From the records below, print exactly the lines starting at the one containing "## Trial 4: heavy-chain I31→D" and ending at the one containing "D31 keeps the", ends included, and nothing else.

Items from a data source
********
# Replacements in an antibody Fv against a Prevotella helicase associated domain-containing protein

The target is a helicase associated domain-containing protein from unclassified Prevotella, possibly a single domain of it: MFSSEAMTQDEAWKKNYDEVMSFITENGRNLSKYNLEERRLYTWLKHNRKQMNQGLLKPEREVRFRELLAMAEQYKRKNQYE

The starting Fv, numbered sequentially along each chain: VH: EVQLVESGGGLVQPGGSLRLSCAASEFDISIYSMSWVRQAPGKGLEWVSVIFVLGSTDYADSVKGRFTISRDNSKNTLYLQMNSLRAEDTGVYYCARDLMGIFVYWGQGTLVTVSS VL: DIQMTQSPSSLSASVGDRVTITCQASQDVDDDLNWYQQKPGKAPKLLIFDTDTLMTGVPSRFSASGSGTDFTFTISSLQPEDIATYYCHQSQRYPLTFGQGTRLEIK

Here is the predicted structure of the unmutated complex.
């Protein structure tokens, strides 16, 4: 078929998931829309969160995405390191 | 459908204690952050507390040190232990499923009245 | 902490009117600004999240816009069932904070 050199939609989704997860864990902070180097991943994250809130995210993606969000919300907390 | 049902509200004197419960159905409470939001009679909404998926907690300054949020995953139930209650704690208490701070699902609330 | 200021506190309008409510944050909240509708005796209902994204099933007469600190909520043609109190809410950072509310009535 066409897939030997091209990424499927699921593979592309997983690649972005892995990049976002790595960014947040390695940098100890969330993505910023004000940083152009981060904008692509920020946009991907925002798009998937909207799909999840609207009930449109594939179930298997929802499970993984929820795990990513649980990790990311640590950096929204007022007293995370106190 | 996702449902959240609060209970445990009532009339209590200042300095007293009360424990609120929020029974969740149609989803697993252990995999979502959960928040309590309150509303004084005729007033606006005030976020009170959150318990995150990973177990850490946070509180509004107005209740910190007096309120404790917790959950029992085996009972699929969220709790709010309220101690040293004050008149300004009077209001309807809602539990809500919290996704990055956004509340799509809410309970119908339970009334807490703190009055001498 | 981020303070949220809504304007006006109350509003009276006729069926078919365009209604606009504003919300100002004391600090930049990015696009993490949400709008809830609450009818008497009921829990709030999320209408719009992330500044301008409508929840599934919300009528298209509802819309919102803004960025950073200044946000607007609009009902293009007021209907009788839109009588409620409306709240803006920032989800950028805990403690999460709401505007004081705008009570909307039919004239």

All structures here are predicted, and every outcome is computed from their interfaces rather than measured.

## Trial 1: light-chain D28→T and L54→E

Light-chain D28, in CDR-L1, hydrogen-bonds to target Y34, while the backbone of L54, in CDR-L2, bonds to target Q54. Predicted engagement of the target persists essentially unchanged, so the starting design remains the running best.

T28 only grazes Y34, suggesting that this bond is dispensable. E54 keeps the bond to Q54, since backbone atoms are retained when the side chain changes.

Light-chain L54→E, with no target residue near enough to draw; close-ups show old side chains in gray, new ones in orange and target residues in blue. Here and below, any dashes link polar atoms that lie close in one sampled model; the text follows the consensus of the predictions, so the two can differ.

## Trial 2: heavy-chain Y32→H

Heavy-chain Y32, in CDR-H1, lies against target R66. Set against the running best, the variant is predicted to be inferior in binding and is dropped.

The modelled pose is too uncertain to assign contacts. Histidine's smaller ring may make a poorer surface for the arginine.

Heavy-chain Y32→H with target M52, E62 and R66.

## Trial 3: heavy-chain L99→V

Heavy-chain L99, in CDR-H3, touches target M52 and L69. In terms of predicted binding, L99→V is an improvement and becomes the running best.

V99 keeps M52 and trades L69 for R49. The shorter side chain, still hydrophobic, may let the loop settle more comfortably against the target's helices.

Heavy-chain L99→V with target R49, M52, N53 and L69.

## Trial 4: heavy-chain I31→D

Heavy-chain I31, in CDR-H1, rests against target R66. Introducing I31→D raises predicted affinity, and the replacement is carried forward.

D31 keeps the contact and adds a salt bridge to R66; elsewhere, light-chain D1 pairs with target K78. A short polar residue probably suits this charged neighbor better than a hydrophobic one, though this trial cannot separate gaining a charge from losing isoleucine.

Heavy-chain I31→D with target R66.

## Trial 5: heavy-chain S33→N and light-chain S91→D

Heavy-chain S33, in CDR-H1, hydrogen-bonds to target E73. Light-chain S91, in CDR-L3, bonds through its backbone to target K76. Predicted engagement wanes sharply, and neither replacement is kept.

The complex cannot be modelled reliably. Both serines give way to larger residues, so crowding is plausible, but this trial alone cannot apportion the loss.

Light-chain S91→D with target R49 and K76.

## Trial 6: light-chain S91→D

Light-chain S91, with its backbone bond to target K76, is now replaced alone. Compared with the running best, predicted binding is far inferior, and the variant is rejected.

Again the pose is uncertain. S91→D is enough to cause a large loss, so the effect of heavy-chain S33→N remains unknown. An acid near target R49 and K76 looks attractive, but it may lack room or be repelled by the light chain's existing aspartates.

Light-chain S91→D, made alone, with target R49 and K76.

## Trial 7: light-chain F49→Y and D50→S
********
### Answer box
## Trial 4: heavy-chain I31→D

Heavy-chain I31, in CDR-H1, rests against target R66. Introducing I31→D raises predicted affinity, and the replacement is carried forward.

D31 keeps the contact and adds a salt bridge to R66; elsewhere, light-chain D1 pairs with target K78. A short polar residue probably suits this charged neighbor better than a hydrophobic one, though this trial cannot separate gaining a charge from losing isoleucine.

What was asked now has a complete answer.